- _ACTIVITY_
In the records below, find the line holding "Reply: All structures" and the line holding "User: Binder V6". Set down both, with every line between them, exactly.

Records from a data source

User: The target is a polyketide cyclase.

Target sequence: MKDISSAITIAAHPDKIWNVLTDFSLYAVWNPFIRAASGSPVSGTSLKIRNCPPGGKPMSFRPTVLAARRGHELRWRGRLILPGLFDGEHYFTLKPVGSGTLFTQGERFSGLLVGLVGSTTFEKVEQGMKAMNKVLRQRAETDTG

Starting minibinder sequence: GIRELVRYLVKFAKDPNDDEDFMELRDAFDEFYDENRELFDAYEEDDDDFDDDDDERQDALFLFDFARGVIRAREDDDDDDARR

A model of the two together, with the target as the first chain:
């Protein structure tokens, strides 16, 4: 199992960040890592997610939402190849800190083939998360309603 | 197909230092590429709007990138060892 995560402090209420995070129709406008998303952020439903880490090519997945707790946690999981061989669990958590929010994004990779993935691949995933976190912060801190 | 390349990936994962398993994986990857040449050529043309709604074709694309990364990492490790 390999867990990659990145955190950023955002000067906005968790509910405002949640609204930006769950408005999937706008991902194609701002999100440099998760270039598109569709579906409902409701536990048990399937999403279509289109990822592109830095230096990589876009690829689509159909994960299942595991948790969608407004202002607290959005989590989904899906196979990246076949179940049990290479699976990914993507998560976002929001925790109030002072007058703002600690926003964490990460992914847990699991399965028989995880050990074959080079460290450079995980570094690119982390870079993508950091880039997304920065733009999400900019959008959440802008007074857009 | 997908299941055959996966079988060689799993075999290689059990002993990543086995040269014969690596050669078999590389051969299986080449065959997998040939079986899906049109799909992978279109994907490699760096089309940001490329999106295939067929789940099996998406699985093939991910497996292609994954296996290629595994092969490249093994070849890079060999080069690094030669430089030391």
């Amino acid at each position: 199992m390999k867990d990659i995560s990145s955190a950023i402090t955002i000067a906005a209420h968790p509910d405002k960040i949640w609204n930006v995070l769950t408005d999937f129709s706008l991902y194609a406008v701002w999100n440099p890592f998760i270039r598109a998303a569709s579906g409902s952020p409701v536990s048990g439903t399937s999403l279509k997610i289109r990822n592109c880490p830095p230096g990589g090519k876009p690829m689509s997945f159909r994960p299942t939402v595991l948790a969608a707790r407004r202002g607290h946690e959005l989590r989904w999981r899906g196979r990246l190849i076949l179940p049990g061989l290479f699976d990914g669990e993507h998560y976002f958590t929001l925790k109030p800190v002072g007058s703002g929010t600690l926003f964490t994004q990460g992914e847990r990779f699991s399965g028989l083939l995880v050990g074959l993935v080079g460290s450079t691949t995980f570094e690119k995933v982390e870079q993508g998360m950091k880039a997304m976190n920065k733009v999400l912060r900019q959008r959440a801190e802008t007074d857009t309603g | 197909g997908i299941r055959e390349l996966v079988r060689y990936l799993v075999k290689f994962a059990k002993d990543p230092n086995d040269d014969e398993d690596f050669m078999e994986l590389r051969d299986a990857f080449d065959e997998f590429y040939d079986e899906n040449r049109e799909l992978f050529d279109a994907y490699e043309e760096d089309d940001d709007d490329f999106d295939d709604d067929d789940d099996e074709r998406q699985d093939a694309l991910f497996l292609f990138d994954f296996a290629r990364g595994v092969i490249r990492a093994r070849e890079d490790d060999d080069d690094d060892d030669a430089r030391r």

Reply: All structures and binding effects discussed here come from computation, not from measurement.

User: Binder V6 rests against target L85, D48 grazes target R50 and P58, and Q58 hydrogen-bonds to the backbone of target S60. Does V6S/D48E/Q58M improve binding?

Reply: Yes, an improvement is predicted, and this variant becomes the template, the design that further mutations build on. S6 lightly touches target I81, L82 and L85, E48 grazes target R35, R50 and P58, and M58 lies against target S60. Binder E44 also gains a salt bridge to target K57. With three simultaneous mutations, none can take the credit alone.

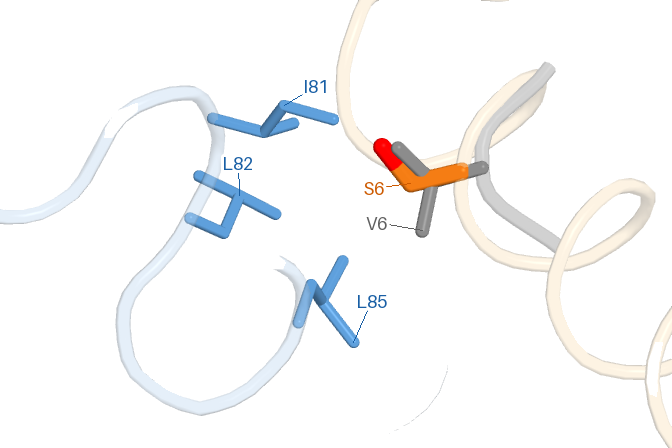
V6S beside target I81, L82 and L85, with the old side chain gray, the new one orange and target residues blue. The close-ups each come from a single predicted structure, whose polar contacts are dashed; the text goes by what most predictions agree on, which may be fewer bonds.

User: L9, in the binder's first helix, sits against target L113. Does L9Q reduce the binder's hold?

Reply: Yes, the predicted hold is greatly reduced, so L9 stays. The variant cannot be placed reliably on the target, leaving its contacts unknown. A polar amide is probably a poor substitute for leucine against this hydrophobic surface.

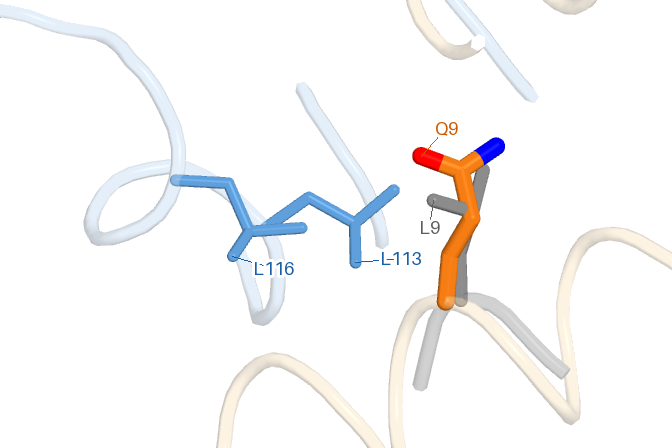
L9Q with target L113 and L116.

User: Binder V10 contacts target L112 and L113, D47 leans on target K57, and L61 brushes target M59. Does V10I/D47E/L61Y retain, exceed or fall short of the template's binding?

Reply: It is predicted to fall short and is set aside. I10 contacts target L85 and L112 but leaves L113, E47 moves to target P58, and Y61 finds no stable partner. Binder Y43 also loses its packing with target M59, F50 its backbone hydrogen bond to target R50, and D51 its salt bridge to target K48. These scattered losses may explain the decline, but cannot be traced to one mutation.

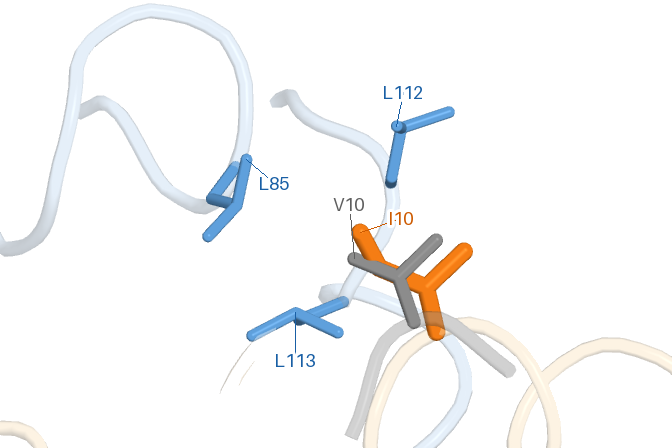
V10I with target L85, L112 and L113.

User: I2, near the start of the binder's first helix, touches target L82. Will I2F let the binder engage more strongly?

- _EXERCISE RESULT_
Reply: All structures and binding effects discussed here come from computation, not from measurement.

User: Binder V6 rests against target L85, D48 grazes target R50 and P58, and Q58 hydrogen-bonds to the backbone of target S60. Does V6S/D48E/Q58M improve binding?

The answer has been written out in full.